_Description of the task_
Lines outside the range are not wanted. Give again exactly the lines between the line holding "Proline 101 to tyrosine, with" and the line holding "A: No, the parent", inclusive, from the listing below.

_Recorded data_

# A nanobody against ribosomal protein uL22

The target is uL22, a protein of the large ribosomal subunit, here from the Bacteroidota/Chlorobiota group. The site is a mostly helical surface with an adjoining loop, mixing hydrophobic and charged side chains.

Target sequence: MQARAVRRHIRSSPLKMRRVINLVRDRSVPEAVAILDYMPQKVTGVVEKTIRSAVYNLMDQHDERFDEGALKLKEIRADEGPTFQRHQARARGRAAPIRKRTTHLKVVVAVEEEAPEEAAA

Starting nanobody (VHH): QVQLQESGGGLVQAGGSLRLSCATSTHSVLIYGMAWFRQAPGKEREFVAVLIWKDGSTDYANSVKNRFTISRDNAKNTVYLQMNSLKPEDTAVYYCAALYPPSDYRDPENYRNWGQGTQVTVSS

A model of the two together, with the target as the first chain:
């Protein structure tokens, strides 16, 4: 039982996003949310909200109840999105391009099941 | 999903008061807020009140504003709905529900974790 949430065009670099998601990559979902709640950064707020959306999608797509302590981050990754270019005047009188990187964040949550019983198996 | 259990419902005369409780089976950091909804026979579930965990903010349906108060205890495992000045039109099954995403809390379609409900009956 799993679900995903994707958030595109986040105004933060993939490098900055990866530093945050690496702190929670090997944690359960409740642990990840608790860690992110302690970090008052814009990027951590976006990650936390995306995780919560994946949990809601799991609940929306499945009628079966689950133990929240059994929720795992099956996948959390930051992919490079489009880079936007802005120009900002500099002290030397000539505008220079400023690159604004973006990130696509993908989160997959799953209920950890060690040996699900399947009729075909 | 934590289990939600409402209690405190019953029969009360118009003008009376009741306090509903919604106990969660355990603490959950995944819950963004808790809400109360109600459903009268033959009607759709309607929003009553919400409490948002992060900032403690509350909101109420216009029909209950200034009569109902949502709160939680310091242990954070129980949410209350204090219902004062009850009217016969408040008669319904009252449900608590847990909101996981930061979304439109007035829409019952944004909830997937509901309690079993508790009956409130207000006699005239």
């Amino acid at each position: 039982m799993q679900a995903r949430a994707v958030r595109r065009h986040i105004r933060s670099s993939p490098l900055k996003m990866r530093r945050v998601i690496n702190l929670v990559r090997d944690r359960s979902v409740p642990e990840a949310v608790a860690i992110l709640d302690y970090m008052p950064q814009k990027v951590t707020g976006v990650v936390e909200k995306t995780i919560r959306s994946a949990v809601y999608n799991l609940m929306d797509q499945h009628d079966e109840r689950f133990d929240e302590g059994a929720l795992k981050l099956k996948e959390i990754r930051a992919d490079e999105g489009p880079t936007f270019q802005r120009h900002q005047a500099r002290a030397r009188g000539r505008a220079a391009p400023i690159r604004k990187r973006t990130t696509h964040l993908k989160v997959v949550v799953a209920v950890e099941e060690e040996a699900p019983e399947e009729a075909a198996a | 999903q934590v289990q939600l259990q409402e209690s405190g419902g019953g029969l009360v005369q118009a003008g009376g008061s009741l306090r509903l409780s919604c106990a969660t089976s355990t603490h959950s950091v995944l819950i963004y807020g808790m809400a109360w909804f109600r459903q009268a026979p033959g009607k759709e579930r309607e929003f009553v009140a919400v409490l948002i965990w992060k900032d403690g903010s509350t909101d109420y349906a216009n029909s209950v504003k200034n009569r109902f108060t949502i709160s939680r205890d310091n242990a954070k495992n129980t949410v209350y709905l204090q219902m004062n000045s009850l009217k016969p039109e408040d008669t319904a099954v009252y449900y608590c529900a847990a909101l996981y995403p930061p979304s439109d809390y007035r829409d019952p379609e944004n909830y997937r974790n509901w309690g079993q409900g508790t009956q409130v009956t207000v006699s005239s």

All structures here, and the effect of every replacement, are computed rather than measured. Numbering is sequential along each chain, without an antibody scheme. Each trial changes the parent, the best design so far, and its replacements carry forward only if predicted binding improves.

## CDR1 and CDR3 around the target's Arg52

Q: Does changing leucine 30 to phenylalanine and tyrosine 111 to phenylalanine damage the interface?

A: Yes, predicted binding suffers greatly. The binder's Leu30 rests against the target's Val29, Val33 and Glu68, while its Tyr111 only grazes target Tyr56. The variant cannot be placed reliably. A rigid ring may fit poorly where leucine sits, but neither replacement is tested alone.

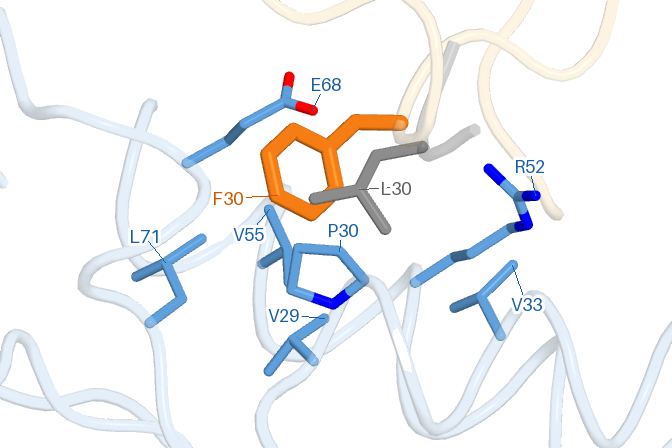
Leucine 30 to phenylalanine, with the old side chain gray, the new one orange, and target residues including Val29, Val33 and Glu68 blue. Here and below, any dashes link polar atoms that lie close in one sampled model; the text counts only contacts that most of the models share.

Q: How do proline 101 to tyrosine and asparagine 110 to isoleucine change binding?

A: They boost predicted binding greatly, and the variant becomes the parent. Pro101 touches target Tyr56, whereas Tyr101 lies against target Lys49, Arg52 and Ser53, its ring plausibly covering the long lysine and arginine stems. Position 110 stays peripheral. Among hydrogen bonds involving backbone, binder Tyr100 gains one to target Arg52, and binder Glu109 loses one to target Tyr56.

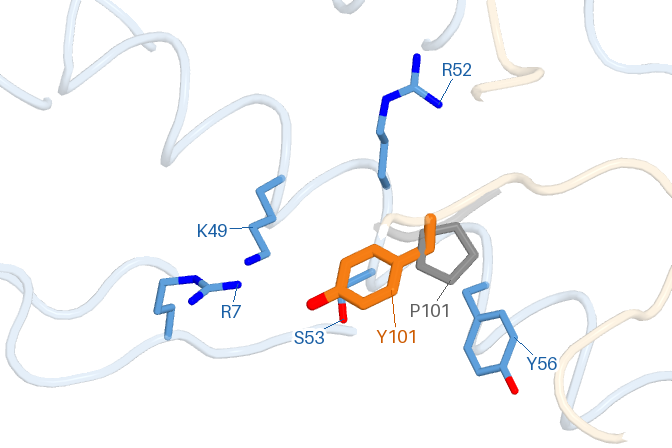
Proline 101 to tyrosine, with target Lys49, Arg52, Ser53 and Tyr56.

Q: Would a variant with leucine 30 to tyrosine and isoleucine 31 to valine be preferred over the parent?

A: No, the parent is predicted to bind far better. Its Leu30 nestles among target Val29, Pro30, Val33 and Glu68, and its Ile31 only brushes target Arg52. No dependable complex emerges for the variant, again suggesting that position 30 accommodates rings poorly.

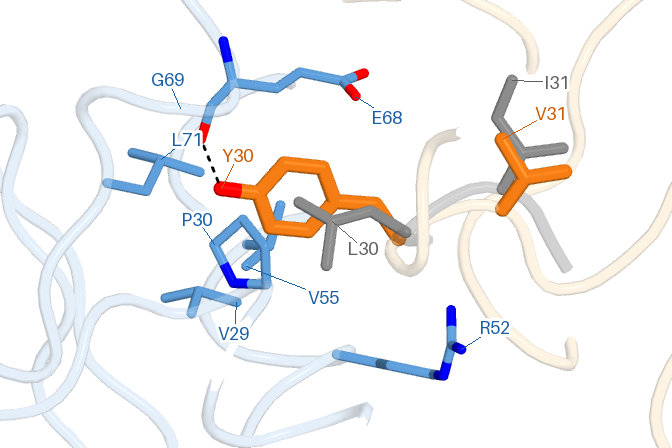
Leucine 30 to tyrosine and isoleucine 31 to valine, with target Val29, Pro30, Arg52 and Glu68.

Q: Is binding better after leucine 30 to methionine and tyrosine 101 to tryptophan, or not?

_Answer to this exercise_
Proline 101 to tyrosine, with target Lys49, Arg52, Ser53 and Tyr56.

Q: Would a variant with leucine 30 to tyrosine and isoleucine 31 to valine be preferred over the parent?

A: No, the parent is predicted to bind far better. Its Leu30 nestles among target Val29, Pro30, Val33 and Glu68, and its Ile31 only brushes target Arg52. No dependable complex emerges for the variant, again suggesting that position 30 accommodates rings poorly.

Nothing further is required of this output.